TASK STATEMENT: In the entries below, which lines run from the one containing "The chemical problem" to the one containing "The predicted pose"? Copy exactly those lines, ends included, and no others.

DATASET CONTENT:
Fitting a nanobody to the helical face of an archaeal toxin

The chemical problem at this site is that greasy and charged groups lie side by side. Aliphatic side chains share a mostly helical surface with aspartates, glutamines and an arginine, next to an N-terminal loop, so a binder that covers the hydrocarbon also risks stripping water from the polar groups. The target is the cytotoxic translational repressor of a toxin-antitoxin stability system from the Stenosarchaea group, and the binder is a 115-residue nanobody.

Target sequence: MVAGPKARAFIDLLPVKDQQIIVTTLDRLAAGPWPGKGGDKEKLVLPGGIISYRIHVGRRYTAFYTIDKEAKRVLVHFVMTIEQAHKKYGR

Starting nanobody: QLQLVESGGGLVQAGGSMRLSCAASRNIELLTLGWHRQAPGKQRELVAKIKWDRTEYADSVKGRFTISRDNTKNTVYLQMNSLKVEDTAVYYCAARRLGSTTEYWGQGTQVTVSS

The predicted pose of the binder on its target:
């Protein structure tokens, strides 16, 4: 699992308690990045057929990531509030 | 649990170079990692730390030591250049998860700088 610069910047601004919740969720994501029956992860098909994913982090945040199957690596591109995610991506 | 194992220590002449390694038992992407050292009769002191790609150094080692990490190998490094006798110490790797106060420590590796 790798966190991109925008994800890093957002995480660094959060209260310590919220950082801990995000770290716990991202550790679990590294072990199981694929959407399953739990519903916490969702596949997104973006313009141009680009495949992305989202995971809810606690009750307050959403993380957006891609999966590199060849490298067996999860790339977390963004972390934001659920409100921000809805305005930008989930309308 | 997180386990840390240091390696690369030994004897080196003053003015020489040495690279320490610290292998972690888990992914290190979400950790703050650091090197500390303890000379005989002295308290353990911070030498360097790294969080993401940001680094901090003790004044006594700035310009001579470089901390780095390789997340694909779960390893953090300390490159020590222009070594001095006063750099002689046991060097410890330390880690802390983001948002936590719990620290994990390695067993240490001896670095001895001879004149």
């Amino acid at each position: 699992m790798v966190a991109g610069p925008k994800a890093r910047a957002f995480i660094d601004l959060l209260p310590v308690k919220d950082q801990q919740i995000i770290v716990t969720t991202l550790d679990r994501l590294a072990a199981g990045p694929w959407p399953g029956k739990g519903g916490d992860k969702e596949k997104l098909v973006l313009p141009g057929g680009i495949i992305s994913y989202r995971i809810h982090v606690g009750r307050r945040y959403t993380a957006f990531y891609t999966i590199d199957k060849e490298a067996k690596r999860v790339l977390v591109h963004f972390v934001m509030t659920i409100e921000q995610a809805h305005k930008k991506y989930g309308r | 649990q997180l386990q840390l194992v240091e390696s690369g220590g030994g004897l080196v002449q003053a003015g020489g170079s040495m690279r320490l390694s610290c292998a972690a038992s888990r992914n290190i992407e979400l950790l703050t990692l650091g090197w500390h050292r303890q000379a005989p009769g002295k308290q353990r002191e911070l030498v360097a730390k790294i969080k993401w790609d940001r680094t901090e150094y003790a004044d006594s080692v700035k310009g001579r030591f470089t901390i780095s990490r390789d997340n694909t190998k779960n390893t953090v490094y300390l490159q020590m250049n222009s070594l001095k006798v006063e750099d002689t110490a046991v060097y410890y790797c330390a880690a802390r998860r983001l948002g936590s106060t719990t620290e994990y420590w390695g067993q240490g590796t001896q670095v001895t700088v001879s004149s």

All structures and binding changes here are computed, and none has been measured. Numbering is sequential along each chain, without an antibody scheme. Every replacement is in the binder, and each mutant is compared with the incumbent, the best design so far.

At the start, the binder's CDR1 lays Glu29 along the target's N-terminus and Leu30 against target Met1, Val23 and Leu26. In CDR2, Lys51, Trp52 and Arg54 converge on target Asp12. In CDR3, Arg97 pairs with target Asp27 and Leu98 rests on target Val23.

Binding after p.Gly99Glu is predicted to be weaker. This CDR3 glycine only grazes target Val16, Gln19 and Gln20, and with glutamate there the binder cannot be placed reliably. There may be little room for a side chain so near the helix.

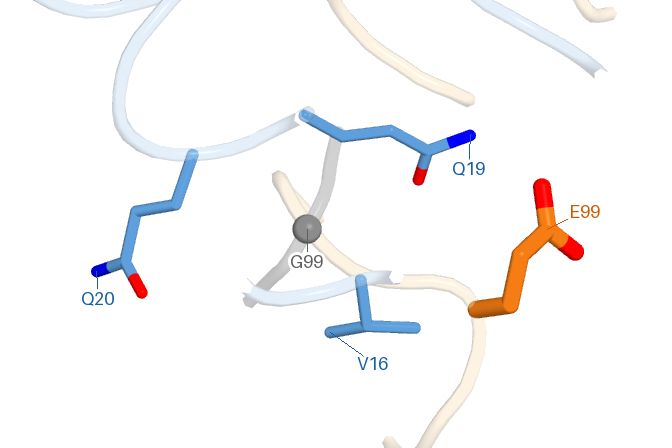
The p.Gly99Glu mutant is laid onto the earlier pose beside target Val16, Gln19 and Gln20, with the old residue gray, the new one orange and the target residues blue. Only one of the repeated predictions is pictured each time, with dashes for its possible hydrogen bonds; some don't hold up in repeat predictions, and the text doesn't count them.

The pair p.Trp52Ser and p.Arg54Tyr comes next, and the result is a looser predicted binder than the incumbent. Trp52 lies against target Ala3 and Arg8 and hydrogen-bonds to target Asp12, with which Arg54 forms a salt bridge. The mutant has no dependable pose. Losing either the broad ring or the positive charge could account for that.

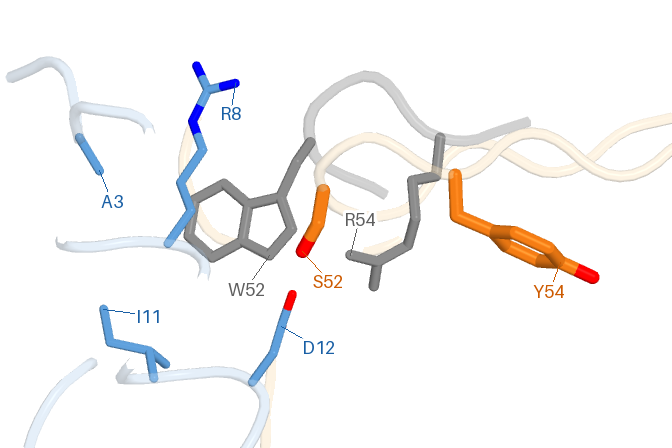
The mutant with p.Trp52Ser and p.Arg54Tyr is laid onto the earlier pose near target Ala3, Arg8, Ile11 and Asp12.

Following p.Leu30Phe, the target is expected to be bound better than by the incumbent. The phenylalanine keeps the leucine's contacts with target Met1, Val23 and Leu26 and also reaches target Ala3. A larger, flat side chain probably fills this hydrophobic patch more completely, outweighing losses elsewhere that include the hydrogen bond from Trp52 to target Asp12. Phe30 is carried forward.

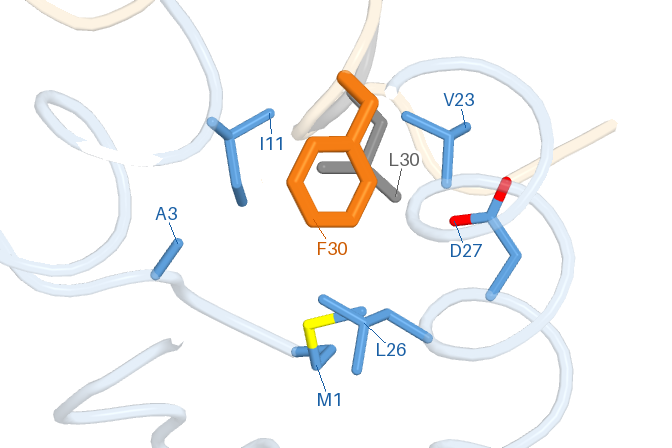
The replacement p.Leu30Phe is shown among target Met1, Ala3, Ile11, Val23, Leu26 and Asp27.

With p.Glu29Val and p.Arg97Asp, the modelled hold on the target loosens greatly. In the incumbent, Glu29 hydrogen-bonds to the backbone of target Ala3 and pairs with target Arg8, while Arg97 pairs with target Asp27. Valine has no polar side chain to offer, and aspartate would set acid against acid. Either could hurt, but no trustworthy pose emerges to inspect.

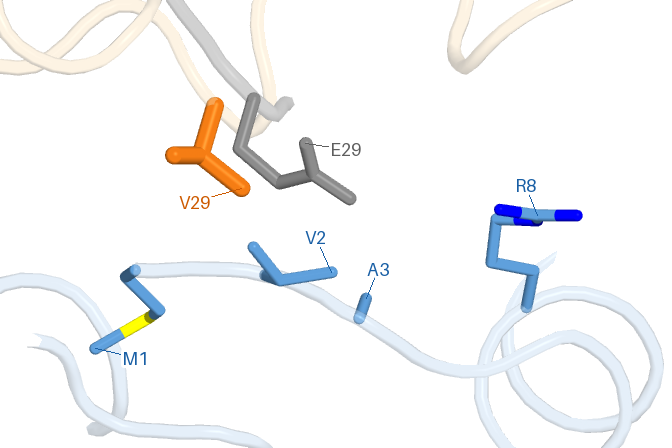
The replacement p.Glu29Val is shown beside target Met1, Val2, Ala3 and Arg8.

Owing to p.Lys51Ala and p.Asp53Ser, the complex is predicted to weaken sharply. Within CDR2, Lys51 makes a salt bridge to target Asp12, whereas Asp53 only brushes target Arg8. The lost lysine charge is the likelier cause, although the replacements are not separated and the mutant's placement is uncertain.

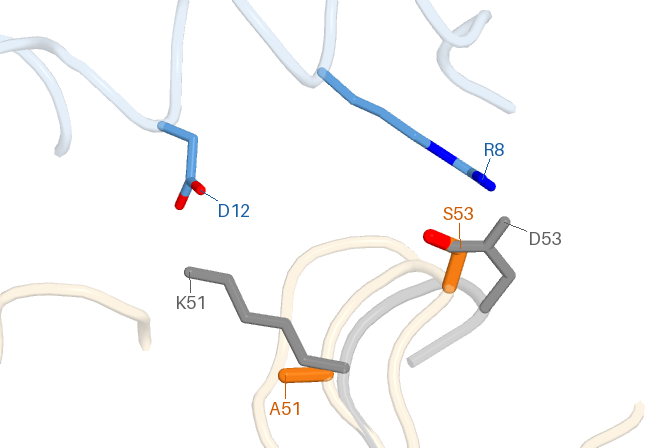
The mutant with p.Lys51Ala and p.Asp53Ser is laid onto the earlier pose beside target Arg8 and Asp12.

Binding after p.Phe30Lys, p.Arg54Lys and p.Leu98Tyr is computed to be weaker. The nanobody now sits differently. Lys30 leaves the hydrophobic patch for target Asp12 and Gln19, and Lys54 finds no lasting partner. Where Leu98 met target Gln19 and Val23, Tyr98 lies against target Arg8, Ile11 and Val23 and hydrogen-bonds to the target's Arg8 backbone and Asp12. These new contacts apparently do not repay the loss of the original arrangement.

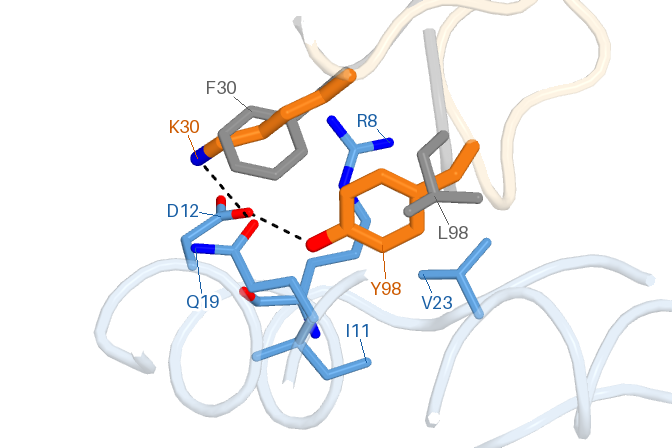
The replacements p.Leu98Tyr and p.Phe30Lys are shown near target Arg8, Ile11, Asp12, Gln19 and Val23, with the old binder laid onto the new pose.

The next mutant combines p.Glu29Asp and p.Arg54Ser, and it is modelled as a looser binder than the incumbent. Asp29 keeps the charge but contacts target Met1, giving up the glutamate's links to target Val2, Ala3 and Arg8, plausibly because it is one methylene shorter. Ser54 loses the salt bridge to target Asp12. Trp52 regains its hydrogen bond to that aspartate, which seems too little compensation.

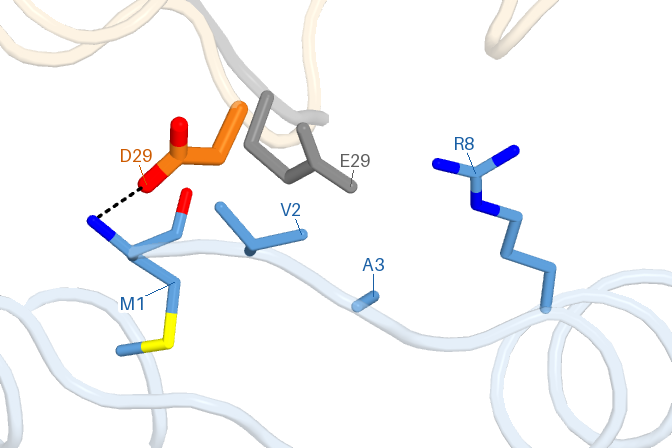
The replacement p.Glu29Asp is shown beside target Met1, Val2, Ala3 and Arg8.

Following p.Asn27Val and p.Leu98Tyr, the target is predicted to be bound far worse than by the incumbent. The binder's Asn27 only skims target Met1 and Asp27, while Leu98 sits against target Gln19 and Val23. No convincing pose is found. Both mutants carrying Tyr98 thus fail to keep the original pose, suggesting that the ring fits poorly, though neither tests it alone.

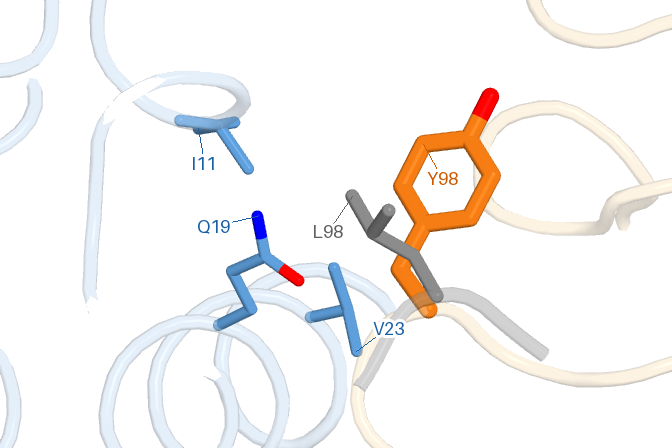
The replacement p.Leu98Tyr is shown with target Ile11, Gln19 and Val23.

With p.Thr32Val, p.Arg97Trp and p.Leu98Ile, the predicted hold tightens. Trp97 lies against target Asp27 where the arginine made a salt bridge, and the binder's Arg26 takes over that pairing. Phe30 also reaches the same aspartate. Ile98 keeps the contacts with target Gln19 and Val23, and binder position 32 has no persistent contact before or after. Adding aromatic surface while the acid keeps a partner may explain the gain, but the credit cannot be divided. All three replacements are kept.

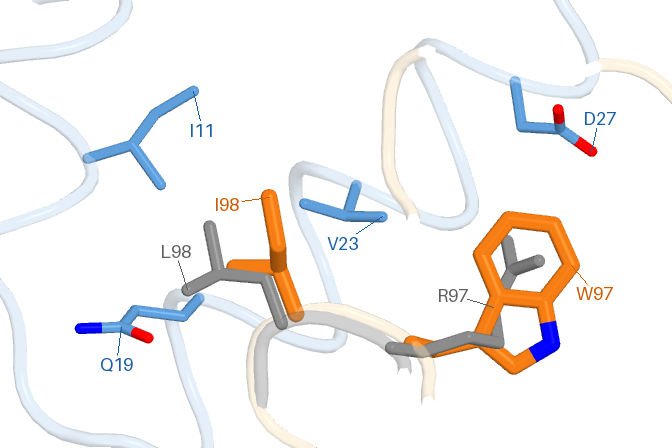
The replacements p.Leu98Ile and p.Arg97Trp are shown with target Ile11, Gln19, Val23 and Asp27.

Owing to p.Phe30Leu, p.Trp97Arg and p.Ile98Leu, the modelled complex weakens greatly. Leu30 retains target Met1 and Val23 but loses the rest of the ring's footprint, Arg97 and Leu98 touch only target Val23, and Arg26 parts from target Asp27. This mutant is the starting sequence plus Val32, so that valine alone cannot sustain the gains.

ANSWER BOX:
The chemical problem at this site is that greasy and charged groups lie side by side. Aliphatic side chains share a mostly helical surface with aspartates, glutamines and an arginine, next to an N-terminal loop, so a binder that covers the hydrocarbon also risks stripping water from the polar groups. The target is the cytotoxic translational repressor of a toxin-antitoxin stability system from the Stenosarchaea group, and the binder is a 115-residue nanobody.

Target sequence: MVAGPKARAFIDLLPVKDQQIIVTTLDRLAAGPWPGKGGDKEKLVLPGGIISYRIHVGRRYTAFYTIDKEAKRVLVHFVMTIEQAHKKYGR

Starting nanobody: QLQLVESGGGLVQAGGSMRLSCAASRNIELLTLGWHRQAPGKQRELVAKIKWDRTEYADSVKGRFTISRDNTKNTVYLQMNSLKVEDTAVYYCAARRLGSTTEYWGQGTQVTVSS

The predicted pose of the binder on its target:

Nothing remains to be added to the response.